Recorded data section start

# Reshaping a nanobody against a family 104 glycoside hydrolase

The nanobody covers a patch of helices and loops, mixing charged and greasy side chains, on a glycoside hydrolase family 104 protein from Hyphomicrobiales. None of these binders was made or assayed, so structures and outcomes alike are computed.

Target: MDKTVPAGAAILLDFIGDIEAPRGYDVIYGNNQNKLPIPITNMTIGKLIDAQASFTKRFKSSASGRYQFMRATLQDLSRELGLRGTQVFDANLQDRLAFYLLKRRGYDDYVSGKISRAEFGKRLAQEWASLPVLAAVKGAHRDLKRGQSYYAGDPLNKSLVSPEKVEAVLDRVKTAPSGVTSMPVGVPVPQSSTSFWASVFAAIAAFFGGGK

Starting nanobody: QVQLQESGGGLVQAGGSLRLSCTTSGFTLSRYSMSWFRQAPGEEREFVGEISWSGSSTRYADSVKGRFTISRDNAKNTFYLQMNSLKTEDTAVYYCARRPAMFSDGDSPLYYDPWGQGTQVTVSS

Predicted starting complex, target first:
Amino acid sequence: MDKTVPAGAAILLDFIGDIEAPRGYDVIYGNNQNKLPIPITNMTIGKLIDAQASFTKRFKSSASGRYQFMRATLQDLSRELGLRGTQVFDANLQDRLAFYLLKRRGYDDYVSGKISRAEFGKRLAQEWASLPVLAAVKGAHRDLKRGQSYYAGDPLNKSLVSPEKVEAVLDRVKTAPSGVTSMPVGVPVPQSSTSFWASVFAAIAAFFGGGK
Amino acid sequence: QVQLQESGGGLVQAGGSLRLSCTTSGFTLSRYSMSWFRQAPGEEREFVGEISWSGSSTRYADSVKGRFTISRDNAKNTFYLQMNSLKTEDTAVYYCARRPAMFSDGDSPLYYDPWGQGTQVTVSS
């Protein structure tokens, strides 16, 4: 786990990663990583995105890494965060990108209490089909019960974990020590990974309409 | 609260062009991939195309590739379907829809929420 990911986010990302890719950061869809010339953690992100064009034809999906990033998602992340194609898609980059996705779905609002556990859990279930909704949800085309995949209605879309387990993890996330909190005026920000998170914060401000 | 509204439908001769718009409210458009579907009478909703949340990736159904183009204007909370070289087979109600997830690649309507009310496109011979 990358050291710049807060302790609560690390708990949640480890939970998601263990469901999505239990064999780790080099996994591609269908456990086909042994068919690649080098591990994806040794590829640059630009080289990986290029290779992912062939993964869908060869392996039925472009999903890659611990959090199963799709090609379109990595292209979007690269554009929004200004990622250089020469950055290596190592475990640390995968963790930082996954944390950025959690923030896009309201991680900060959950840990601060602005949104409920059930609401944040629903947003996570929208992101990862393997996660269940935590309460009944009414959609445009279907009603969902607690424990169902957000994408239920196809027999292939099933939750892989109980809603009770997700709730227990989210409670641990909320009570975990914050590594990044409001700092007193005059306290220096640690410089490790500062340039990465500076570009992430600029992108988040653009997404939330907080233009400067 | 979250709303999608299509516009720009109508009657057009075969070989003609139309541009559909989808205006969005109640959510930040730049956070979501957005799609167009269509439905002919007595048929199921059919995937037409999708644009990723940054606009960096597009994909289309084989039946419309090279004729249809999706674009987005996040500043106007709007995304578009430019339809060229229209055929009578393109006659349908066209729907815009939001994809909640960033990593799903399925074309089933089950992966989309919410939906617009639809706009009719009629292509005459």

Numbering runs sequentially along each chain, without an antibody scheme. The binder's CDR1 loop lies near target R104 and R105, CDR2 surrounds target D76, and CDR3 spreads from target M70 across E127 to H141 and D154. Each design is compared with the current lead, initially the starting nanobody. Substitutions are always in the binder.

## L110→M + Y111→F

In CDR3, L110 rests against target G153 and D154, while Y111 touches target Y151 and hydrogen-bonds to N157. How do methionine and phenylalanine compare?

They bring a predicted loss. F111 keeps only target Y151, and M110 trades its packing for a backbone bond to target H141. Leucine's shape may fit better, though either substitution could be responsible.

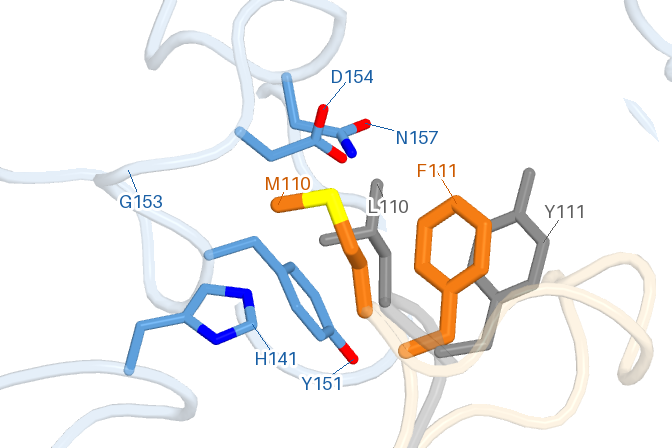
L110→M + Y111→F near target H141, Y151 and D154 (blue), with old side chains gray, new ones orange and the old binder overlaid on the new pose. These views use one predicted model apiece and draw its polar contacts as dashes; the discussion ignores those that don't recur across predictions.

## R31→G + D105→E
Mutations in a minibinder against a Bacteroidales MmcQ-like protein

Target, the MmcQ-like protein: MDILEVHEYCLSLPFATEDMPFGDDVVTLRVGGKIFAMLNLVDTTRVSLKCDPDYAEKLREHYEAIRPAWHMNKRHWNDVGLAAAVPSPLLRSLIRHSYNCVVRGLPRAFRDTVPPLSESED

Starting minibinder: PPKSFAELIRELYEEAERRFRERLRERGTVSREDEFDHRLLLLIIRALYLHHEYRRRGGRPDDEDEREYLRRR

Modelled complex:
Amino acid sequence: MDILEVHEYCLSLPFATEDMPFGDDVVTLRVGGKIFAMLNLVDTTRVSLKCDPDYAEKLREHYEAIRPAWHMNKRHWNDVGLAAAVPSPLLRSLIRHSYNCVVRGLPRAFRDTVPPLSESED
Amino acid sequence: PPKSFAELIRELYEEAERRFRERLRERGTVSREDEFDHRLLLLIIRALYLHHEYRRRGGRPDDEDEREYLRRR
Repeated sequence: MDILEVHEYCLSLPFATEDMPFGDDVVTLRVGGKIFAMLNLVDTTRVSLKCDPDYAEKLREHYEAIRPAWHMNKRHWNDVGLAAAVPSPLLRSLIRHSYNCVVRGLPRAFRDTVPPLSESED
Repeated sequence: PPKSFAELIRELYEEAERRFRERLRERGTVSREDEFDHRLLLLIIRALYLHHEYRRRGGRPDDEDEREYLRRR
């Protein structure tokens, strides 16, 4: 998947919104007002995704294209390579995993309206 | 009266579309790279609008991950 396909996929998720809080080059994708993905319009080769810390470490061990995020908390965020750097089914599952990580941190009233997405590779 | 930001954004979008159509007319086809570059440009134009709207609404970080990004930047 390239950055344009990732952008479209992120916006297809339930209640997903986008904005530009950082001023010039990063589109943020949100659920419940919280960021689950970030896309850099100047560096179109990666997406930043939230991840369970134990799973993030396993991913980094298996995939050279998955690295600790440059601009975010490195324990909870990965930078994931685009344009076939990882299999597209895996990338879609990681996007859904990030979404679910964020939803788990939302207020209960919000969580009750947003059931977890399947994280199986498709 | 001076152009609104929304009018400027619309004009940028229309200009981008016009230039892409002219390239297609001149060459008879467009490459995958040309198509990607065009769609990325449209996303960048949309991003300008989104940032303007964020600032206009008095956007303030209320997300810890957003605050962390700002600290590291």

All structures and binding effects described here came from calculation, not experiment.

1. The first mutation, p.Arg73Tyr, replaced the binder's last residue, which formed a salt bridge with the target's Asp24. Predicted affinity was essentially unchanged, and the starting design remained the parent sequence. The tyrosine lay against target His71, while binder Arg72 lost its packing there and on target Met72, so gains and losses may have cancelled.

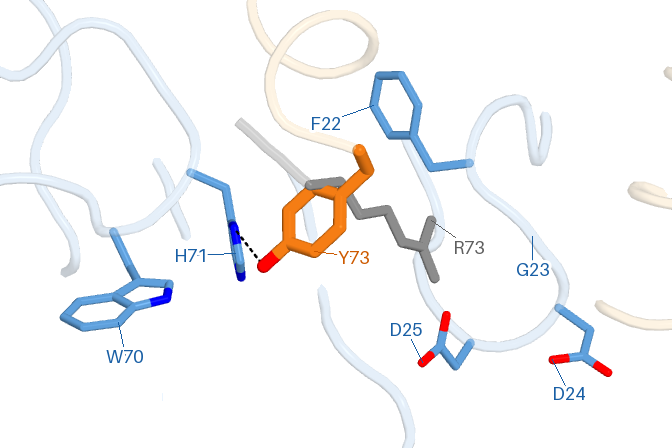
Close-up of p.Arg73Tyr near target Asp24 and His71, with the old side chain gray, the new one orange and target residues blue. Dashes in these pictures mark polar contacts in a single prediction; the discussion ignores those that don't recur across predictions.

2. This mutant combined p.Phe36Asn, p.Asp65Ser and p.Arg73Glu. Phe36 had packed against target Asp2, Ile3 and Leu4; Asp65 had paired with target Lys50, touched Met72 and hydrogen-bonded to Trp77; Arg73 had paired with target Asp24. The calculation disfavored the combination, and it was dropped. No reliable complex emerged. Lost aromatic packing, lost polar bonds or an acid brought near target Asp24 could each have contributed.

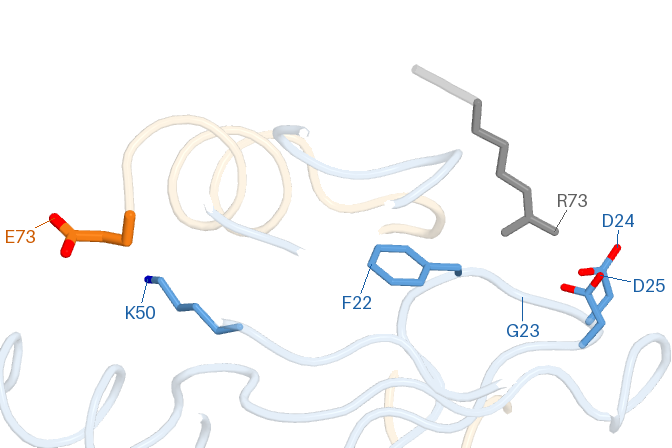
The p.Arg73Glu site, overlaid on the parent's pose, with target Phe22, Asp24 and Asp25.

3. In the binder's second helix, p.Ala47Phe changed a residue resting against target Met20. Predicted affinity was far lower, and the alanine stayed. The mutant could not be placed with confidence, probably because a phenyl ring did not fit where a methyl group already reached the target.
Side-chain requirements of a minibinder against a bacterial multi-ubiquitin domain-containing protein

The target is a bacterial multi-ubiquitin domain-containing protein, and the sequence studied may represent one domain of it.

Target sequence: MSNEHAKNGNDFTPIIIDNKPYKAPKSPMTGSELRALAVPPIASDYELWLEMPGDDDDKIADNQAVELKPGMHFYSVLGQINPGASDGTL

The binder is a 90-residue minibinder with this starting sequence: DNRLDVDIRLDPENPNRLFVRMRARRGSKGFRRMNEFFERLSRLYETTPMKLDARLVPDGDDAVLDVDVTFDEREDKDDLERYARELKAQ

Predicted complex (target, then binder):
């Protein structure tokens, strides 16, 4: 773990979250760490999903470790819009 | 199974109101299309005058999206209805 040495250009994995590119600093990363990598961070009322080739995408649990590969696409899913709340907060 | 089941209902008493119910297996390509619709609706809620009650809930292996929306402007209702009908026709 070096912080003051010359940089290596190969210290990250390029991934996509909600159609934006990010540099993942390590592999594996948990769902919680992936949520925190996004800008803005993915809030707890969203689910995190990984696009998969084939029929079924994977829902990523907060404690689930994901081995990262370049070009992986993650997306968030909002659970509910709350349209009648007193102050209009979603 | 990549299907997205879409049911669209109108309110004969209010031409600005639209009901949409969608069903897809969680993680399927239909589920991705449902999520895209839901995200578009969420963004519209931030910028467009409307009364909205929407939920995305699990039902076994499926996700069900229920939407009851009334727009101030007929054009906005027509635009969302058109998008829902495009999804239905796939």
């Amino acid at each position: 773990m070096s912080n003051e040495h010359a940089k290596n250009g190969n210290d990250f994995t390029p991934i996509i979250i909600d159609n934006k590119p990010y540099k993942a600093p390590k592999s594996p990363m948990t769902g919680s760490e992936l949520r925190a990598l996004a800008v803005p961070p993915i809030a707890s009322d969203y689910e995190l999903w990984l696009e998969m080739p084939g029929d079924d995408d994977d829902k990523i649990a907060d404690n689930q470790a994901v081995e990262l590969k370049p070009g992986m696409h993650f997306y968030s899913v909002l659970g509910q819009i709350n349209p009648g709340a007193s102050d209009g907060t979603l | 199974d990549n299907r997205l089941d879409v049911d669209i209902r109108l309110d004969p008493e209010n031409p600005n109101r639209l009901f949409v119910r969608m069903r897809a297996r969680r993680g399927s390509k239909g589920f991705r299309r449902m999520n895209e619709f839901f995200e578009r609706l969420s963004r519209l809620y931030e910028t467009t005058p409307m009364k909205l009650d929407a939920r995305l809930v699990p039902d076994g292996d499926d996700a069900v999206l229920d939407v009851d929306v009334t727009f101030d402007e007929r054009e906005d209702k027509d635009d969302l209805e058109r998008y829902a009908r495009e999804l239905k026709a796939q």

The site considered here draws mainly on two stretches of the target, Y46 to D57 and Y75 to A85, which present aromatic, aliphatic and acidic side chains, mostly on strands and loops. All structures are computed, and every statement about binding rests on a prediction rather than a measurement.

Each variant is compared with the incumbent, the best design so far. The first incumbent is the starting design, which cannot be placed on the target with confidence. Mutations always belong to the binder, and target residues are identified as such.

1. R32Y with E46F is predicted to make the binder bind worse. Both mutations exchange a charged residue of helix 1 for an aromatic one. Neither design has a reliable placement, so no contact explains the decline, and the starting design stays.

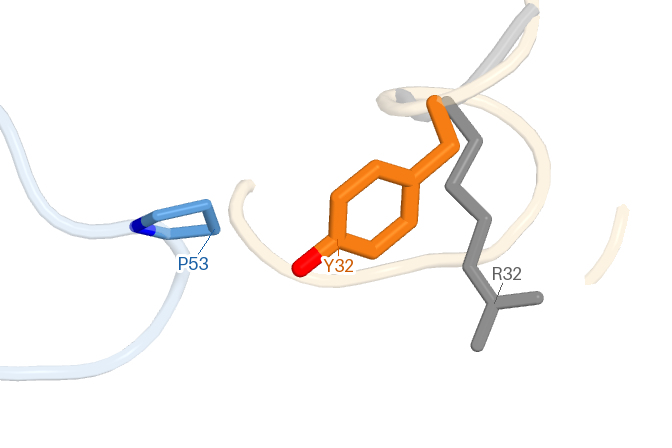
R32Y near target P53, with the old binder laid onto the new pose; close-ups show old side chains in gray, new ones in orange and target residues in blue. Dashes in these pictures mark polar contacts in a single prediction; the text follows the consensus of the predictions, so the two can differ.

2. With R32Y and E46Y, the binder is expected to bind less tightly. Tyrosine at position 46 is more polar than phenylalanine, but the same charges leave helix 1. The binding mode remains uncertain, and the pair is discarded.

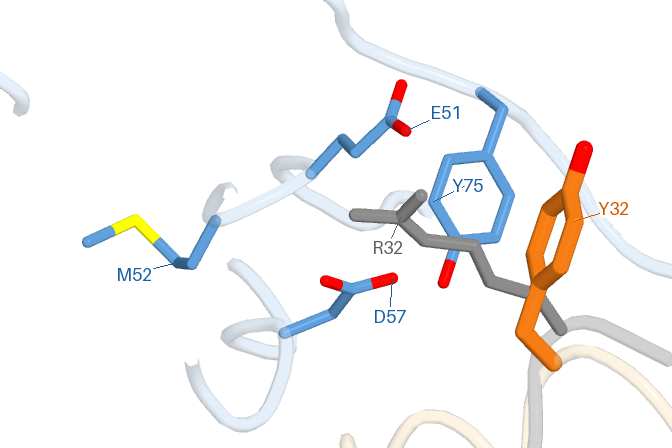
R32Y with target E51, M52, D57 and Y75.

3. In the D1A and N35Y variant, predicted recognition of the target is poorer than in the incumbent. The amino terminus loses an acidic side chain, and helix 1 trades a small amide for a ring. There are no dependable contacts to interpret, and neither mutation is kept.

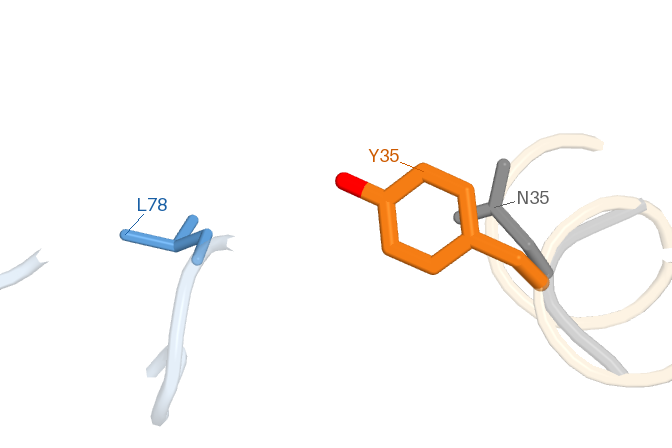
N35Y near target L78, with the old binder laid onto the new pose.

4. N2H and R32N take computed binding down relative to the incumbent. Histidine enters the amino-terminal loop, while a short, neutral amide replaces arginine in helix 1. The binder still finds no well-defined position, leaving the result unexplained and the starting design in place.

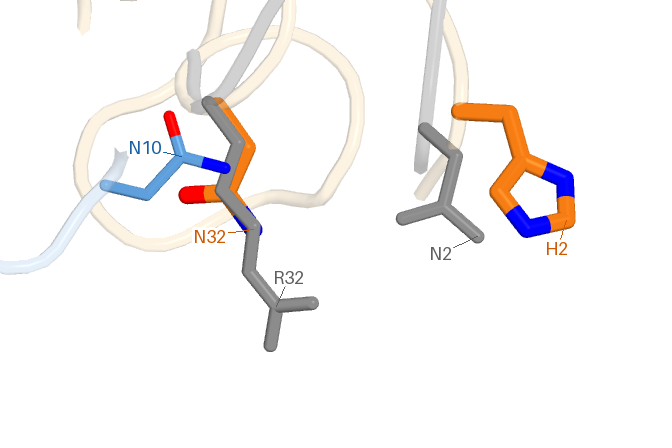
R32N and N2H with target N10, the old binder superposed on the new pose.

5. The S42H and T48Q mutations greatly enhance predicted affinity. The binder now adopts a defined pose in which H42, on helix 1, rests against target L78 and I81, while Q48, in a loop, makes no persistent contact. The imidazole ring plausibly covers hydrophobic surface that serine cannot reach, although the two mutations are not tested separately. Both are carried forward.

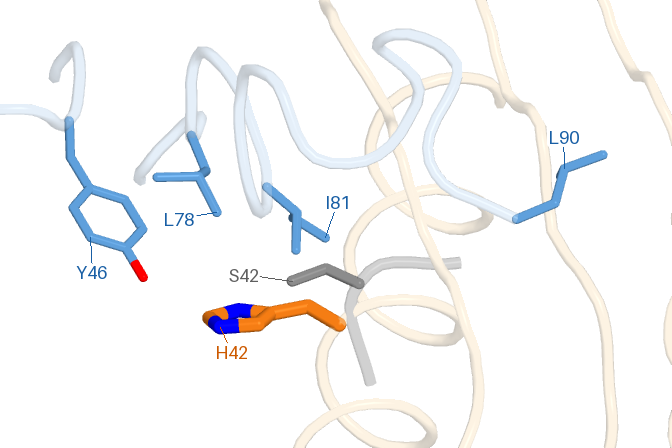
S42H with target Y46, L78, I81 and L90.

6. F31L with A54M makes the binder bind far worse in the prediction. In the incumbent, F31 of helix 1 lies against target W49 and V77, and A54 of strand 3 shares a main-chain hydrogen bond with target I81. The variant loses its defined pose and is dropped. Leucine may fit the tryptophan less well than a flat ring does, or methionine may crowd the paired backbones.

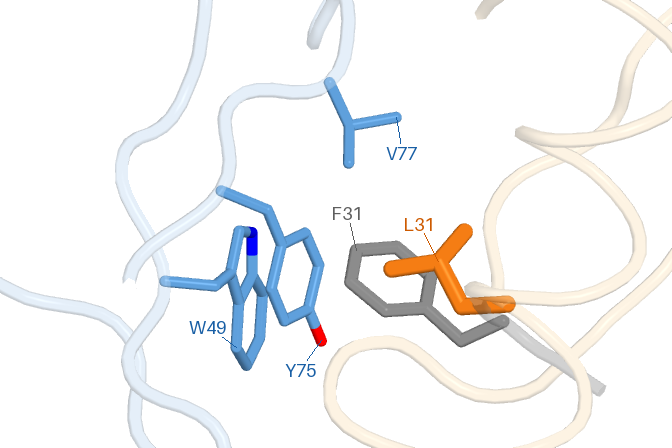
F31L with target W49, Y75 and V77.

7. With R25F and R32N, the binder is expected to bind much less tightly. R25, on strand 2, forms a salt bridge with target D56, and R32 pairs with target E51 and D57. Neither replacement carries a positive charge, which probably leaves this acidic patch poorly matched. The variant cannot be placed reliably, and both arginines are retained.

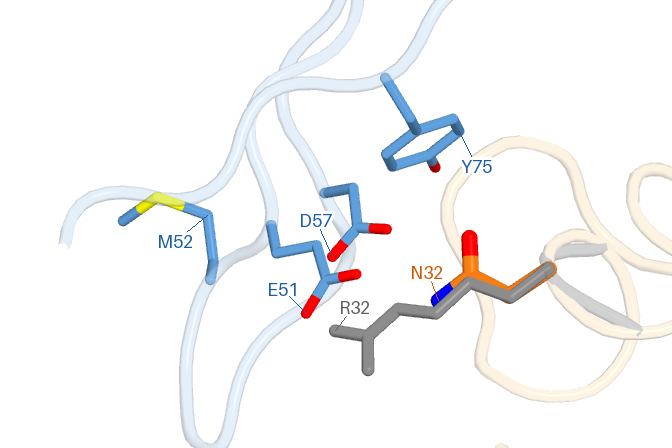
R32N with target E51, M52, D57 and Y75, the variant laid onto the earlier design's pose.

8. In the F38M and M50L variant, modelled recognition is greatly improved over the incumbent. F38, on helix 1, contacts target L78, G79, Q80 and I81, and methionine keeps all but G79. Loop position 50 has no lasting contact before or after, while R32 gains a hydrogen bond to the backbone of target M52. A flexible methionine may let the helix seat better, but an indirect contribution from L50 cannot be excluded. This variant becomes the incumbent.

Recorded data section end

* What you need to do *
The stretch to restate runs from the line above containing "2. With R32Y" through the line containing "3. In the D1A". Copy it word for word, ends included, without pictures.

* Response for this exercise *
2. With R32Y and E46Y, the binder is expected to bind less tightly. Tyrosine at position 46 is more polar than phenylalanine, but the same charges leave helix 1. The binding mode remains uncertain, and the pair is discarded.

R32Y with target E51, M52, D57 and Y75.

3. In the D1A and N35Y variant, predicted recognition of the target is poorer than in the incumbent. The amino terminus loses an acidic side chain, and helix 1 trades a small amide for a ring. There are no dependable contacts to interpret, and neither mutation is kept.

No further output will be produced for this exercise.